A radiobutton control is a selection of more than one boolean for which only one can be true and pressing a different one makes the current one false (there is also an option to allow no selection if desired). You can place any number and type of booleans in it. The output is basically an enum containing the labels of the boolean controls as items. An enum is not an integer, but you can still use it as one under some conditions, e.g. by wiring it to the index of "index array", etc. You can also do simple math, such as +1 or -1 and it will cycle through the items.
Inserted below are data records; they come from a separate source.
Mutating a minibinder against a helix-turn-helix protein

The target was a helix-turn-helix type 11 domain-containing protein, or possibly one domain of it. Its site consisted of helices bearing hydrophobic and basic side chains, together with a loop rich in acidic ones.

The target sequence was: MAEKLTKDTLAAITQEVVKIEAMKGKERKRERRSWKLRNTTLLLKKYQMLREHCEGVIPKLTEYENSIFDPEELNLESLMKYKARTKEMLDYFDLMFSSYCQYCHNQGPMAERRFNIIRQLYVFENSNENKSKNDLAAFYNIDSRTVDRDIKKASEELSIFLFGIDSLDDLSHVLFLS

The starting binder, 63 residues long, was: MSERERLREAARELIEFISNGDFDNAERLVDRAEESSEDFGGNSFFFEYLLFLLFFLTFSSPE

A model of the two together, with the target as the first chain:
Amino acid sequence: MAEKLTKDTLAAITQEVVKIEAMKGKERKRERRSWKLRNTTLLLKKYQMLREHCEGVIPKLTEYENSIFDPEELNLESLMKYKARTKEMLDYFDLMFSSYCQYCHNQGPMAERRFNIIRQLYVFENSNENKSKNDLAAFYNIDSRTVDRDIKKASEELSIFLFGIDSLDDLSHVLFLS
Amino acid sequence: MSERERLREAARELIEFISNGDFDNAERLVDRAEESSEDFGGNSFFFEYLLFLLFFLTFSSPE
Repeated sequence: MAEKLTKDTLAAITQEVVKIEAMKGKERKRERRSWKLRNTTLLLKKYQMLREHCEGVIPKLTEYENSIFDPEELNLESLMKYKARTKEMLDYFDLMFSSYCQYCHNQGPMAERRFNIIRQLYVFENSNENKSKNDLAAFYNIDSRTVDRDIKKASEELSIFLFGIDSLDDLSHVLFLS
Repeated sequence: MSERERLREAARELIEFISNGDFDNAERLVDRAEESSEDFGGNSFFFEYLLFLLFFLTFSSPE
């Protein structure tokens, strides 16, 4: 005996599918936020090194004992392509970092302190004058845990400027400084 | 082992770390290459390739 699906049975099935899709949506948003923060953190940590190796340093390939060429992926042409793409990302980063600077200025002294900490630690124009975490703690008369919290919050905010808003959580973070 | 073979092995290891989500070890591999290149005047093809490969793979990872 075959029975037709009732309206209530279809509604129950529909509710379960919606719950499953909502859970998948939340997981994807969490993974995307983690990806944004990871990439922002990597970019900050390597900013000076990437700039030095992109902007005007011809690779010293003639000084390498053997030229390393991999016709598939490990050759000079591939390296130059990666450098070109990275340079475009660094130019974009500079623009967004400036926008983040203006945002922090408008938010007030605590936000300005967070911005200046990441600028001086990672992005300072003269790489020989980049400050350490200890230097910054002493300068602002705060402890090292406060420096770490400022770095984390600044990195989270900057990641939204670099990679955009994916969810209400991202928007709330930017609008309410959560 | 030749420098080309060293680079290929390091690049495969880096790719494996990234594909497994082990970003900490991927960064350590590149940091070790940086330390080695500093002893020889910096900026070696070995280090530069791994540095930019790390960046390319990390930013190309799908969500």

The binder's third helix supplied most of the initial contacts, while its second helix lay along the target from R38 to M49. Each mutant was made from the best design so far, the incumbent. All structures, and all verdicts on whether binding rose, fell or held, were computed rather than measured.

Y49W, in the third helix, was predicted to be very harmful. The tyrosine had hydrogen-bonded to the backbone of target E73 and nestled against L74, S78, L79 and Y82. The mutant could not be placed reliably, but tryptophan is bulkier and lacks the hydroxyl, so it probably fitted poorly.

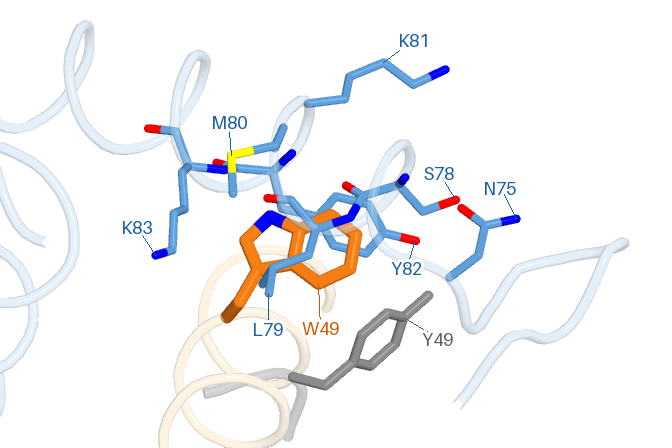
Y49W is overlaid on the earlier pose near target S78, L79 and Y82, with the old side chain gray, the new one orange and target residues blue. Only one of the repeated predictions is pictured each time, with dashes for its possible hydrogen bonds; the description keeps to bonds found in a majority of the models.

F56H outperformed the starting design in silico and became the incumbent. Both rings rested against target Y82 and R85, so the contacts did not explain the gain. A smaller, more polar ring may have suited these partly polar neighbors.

So, to get better help, show us what "example" you found (link, example finder, name, etc.). You can even attach the VI here.
02-20-2019 01:17 PM
the example I was looking at is call RadioSel.vi. I found it while doing a search in a forum. What I am doing is trying to mimic a touch pad. btw where is the user library.
02-20-2019 01:31 PM
Yes, that's a simple radio-button container as described, containing three buttons. ALso look at my above link. The labels of the buttons are hidden, but they define the items of the enum. The output is NOT an integer!
While it is convenient to wire the enum to a case structure for more complicated code paths, the example could be redone as follows in this case if you chose the labels right (... more or less, there is a difference for "no selection").
The "user library", a defined location in the palettes, is blank by default and intended as a place for your own tools.
02-20-2019 01:32 PM
I think this would get you close to what you are looking for.
02-20-2019 01:37 PM
@aeastet wrote:
I think this would get you close to what you are looking for.
That's quite different, because you will have 2^N possible outputs. To have it act as radiobutton (only one selection allowed) would require more code and maybe "search array" to get the index.
There are also hard limitations, for example you cannot have more than 64 elements.
02-20-2019 01:40 PM
Yes you are right unless you can choose multi inouts. Then you can just read the output and react however you want. It isn't exactly a radio button. Just throwing out some ideas.